Product of Two Metrizable Spaces I am having trouble with a practice exam question:
$$\text{Show that if $X$ and $Y$ are metrizable, then so is $X\times Y$}$$
What I have so far:
Given metric spaces $(X,d_x)$ and $(Y,d_y)$, I know that since $d_x$ and $d_y$ are continuous, then $d_x \times d_y$ is also continuous, so all that I need to prove is that $d_x \times d_y$ defines a metric on $X \times Y$.  The first two properties are trivial, I am just a little confused as to the last property (Triangle Inequality)
So let $(x_1,y_1),(x_2,y_2),(x_3,y_3) \in X \times Y$.  Then
$$
\begin{align}
& d_{X \times Y}((x_1,y_1),(x_3,y_3)) = d(x_1,x_3) \times d(y_1,y_3) \\[4pt]
\le {} & (d(x_1,x_2) + d(x_2,x_3)\times(d(y_1,y_2)+d(y_2,y_3))
\end{align}
$$
By just expanding out the right side, I get 4 terms. Is this what I am suppose to get? Or is my approach wrong?
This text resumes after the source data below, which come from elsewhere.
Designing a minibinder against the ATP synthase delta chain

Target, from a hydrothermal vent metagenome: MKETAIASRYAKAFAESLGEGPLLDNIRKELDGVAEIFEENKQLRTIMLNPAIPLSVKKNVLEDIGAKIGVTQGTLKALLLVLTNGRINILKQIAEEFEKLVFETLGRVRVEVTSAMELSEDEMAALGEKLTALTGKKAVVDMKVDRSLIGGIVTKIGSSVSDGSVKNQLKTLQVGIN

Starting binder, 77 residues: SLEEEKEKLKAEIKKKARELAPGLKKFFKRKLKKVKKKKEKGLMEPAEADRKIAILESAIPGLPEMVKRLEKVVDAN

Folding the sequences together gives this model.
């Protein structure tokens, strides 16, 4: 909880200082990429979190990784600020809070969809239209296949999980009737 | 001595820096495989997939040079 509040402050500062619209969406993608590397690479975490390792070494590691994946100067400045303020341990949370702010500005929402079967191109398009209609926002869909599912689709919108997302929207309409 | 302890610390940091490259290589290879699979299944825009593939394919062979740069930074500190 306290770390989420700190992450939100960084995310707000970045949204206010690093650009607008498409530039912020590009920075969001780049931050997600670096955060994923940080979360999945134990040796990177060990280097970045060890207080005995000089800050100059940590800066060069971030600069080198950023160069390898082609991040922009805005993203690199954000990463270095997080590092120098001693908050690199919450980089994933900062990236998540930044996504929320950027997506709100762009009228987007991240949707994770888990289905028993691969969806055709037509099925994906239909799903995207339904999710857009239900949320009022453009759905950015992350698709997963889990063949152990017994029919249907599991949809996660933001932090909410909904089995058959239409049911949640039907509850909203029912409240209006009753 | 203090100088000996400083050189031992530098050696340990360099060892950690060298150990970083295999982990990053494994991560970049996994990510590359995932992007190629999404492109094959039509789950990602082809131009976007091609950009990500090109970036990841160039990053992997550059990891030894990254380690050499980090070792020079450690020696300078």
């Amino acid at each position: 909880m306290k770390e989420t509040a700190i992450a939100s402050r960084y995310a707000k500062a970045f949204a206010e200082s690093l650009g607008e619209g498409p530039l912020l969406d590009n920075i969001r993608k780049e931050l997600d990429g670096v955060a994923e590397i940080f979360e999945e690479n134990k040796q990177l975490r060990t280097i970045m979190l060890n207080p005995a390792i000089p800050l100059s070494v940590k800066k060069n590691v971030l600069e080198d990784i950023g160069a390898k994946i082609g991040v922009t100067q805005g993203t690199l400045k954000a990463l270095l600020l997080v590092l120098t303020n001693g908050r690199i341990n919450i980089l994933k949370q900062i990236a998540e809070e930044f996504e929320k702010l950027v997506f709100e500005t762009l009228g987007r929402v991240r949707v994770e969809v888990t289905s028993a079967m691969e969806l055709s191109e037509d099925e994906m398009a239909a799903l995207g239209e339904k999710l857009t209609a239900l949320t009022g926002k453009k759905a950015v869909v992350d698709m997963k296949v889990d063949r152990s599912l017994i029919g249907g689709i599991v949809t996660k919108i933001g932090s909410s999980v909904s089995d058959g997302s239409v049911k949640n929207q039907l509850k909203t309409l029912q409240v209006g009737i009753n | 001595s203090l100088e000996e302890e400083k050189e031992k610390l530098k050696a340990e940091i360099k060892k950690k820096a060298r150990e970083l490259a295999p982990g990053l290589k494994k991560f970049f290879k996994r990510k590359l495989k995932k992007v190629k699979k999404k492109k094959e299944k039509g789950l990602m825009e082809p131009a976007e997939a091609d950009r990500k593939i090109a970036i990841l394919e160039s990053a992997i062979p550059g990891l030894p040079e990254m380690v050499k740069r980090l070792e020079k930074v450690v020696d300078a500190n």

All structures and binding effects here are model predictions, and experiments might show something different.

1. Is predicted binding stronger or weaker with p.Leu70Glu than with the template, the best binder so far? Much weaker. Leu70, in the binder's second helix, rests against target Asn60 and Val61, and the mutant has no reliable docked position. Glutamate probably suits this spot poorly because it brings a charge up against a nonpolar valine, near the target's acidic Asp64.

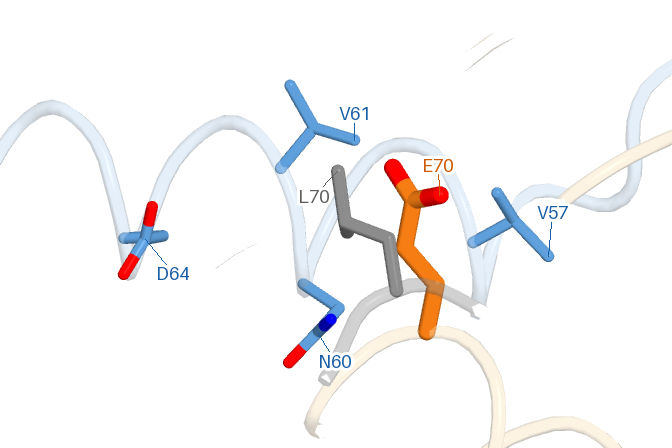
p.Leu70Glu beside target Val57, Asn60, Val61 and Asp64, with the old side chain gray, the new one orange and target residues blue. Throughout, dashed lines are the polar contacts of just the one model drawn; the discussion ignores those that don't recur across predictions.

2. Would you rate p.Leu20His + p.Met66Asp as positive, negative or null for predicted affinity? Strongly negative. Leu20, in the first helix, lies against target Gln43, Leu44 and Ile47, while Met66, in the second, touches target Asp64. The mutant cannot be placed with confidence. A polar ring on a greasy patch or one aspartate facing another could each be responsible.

 A: There are two things to be done: 
a) Define a metric on $X \times Y$ (based on $d_X$ and $d_Y$). The product of the metrics won't work (as then the distance is already $0$ for points like $(x,y)$ and $(x,y')$, to name an easier reason), but the sum or max both work and are convenient choices. So e.g. (my favourite choice for 2 spaces) define 
$$d((x_1, y_1), (x_2, y_2)) = \max(d_X(x_1, x_2), d_Y(y_1, y_2))$$
and check that this indeed gives a metric on $X \times Y$.
b) Secondly, and quite importantly, one has to check that the topology of $(X \times Y, d)$ is actually the same as the product topology on $X \times Y$. That will show that the product of $X \times Y$, which by definition/convention will have the product topology, can also be induced by a metric, i.e. is metrisable.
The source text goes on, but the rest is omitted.